• [THE PROBLEM]:
From the records below, state how many lines include the word "they", giving only that number.

• [RECORDS FOR THIS TASK]:

• • • • • • •

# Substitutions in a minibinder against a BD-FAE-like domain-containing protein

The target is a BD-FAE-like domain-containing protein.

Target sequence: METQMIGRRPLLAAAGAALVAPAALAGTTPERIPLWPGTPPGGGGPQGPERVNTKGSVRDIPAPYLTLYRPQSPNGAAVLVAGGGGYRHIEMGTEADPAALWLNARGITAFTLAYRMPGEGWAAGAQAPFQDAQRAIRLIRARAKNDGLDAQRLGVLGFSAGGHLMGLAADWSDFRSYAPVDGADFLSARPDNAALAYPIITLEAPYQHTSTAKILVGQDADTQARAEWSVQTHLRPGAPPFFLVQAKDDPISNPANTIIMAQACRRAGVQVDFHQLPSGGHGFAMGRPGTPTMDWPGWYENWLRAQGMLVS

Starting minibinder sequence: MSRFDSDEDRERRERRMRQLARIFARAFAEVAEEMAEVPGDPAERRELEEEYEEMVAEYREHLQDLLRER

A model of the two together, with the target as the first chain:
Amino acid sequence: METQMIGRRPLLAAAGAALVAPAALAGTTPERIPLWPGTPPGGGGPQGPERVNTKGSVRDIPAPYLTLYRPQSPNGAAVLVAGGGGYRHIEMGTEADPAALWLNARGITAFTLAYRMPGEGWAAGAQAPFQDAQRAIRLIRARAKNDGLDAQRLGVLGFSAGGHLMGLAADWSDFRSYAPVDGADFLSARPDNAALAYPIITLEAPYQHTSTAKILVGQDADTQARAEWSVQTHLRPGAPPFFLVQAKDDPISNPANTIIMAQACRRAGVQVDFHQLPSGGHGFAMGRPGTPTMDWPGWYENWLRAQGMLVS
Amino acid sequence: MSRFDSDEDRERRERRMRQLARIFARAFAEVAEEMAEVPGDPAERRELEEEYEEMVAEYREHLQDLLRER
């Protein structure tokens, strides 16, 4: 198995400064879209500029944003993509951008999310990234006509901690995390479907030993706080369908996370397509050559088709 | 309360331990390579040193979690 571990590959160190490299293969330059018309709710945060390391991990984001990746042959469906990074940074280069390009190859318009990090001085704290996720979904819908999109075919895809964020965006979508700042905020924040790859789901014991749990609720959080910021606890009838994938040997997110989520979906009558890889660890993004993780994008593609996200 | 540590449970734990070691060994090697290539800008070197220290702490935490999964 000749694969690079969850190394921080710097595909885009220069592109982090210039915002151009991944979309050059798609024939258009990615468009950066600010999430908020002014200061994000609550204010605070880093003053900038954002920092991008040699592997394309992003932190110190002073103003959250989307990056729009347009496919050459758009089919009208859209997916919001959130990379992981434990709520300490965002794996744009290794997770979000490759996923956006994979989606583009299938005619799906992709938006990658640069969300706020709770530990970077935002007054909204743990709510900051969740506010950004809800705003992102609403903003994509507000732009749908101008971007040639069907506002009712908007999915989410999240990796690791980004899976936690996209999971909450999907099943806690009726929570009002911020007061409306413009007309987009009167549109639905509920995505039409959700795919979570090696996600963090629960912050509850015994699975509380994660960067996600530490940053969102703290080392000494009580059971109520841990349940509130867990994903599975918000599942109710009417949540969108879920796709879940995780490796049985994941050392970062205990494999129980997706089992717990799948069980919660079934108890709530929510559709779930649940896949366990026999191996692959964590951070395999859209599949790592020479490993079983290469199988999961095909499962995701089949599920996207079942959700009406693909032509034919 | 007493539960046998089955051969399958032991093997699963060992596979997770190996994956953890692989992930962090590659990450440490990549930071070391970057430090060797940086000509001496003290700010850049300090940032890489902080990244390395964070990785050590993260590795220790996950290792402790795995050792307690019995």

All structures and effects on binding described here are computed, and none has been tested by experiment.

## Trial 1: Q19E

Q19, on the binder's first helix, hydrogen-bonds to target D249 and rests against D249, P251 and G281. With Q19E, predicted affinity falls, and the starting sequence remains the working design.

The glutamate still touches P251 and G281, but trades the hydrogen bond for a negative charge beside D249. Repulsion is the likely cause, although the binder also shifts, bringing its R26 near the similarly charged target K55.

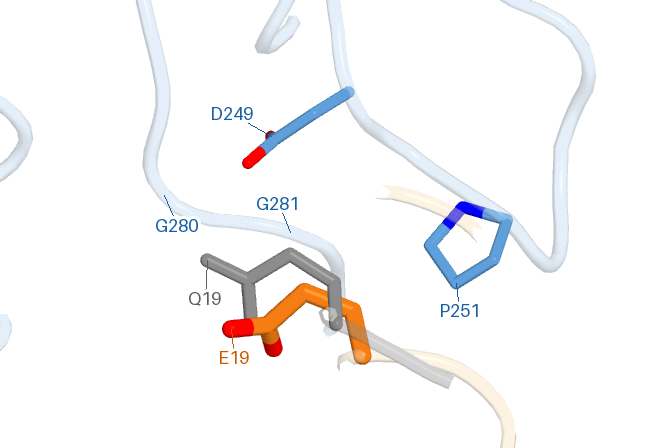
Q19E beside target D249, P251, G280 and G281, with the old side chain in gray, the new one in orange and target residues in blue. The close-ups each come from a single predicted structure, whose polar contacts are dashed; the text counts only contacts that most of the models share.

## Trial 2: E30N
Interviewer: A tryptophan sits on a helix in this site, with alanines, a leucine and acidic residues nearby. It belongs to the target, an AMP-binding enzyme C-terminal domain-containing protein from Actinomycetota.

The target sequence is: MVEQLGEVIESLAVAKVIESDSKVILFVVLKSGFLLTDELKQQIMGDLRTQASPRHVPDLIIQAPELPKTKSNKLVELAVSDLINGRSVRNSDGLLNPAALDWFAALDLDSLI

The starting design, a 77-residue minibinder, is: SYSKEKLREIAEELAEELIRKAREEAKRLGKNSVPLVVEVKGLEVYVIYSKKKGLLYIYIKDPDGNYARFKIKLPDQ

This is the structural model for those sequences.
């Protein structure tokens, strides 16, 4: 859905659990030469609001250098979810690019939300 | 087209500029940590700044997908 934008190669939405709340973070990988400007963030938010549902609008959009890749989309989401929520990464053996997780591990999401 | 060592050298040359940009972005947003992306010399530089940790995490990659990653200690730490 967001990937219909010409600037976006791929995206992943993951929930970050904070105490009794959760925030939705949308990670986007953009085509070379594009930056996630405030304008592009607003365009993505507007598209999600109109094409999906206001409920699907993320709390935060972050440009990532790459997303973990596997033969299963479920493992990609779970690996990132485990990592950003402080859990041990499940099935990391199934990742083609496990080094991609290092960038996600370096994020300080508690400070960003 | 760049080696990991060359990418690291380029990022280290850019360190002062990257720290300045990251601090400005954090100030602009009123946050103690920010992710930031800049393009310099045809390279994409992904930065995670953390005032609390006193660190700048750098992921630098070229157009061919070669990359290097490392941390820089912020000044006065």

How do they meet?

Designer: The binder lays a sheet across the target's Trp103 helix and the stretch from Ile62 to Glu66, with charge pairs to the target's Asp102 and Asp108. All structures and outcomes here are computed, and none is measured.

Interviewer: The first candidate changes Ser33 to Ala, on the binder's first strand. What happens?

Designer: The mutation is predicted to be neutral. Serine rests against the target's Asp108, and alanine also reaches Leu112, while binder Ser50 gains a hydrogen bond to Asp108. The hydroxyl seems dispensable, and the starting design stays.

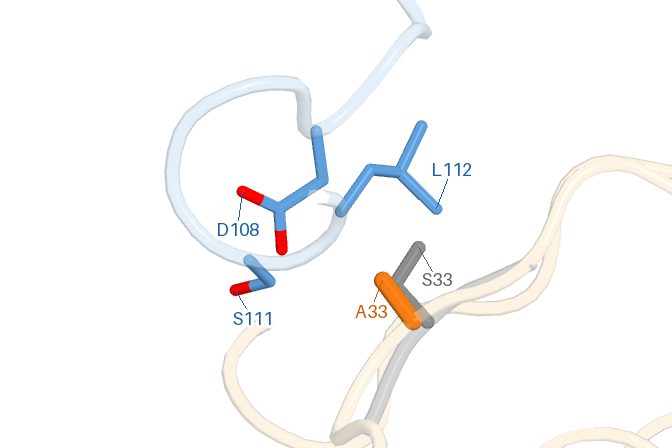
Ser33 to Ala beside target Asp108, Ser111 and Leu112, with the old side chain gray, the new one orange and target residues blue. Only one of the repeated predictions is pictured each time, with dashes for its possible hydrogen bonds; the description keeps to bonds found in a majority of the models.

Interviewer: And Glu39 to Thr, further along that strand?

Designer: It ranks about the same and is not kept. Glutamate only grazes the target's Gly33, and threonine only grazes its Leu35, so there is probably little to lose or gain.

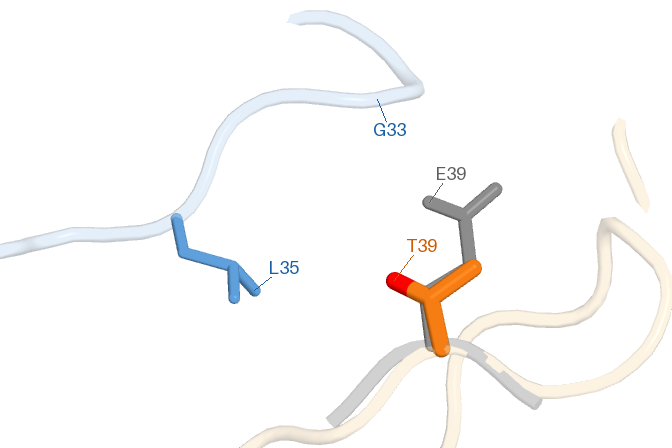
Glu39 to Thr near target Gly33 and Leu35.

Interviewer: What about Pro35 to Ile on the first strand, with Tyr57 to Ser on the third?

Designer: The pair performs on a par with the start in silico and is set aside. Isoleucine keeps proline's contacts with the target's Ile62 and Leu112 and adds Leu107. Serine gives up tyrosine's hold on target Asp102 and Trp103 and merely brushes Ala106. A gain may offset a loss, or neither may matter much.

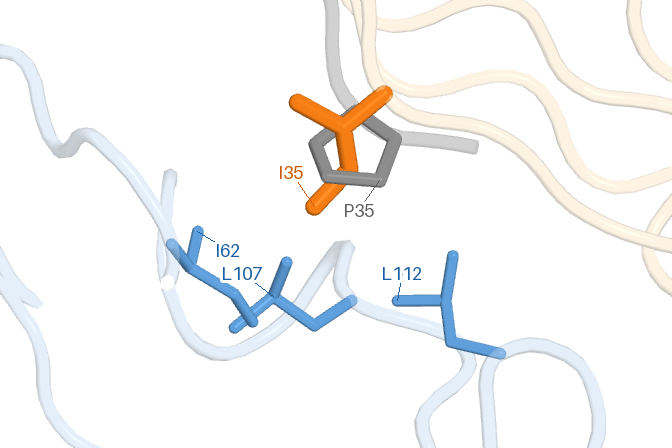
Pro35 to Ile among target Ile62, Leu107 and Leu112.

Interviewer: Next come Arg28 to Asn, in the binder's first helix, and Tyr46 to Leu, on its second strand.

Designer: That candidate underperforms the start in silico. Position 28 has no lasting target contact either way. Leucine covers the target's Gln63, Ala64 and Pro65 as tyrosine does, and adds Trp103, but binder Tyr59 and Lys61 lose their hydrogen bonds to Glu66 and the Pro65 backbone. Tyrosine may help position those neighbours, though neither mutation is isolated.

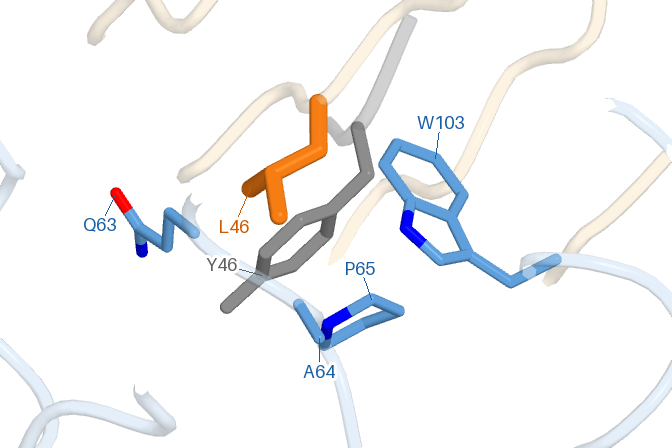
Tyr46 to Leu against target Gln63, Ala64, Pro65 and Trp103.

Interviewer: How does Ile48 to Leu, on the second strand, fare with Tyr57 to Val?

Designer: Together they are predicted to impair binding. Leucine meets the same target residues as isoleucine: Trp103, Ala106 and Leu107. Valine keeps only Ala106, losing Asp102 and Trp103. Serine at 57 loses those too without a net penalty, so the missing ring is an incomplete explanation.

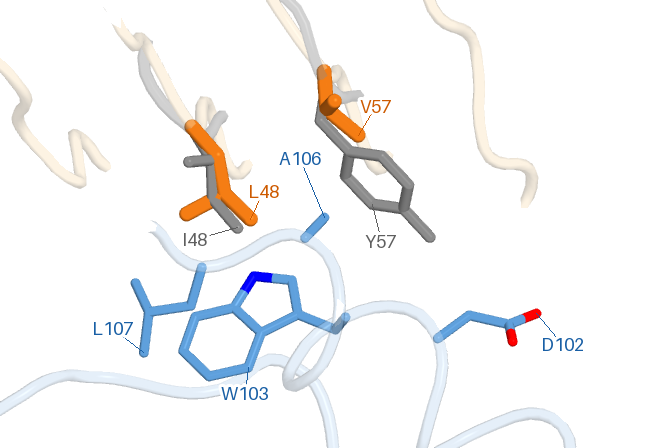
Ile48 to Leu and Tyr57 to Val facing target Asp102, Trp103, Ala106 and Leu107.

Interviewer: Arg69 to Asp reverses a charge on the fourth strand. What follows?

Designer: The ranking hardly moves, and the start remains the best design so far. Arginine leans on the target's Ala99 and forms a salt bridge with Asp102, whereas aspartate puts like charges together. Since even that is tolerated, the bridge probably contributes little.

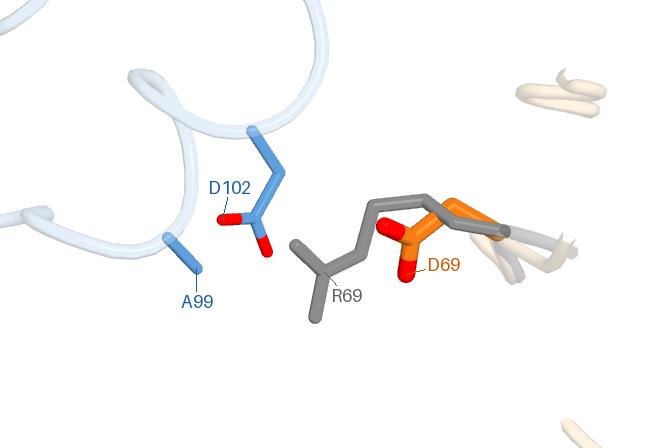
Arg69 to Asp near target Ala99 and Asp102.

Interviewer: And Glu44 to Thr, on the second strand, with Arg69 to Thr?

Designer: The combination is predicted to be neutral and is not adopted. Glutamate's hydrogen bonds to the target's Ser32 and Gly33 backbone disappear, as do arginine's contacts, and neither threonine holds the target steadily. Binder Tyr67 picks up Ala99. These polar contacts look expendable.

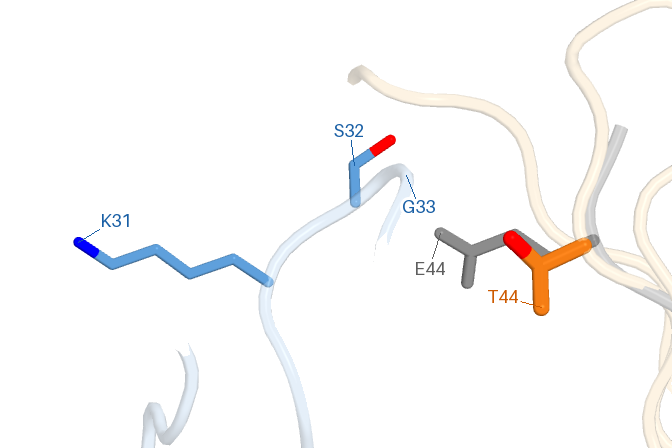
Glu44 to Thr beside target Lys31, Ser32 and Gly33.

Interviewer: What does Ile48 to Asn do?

• • • • • • •

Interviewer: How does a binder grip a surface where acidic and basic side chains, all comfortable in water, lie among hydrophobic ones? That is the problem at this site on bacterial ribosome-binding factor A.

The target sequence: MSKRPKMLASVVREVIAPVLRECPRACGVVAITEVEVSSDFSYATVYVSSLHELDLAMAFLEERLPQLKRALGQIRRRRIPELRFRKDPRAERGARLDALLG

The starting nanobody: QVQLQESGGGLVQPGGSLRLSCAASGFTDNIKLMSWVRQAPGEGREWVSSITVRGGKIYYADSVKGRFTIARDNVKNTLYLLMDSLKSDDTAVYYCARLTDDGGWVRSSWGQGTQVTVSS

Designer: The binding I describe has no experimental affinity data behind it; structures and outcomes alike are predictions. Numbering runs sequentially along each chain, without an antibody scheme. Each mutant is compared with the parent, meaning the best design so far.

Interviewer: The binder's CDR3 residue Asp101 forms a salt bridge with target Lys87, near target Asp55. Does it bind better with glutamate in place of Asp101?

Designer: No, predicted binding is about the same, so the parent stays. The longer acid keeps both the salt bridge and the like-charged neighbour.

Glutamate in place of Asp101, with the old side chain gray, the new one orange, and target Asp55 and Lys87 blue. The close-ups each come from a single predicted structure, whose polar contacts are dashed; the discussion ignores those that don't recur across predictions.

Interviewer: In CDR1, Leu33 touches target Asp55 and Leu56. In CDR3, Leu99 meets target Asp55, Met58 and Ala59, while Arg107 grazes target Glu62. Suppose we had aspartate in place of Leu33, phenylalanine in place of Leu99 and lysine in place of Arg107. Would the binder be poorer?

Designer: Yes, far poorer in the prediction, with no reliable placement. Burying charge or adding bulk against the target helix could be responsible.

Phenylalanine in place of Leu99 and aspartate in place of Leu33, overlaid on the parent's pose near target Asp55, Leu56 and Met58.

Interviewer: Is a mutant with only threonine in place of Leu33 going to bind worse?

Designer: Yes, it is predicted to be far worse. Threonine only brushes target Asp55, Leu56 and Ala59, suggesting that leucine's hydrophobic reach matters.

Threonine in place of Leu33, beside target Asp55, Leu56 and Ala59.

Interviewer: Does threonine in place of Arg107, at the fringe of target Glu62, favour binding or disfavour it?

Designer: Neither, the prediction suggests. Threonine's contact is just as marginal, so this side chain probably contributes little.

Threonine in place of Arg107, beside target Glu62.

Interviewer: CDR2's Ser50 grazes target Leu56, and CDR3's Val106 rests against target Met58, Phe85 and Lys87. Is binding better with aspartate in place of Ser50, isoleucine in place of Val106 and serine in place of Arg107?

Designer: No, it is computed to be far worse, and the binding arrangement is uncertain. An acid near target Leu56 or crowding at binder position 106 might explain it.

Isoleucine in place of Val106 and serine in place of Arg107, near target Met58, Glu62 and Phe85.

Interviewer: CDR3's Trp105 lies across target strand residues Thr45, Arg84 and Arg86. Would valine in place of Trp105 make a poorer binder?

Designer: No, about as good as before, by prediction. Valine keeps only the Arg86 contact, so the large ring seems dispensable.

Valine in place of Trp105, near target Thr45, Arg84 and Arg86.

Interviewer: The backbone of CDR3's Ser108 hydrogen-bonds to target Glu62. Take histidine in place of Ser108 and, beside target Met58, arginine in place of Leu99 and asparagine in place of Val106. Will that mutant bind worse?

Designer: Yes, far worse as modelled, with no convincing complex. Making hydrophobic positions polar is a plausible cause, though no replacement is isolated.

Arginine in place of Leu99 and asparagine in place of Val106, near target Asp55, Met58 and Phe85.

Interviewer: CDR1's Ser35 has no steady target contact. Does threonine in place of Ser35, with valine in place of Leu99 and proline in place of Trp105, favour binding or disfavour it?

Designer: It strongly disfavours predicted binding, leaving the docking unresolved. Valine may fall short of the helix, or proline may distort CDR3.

• • • • • • •

• [ANSWER SPACE]:
2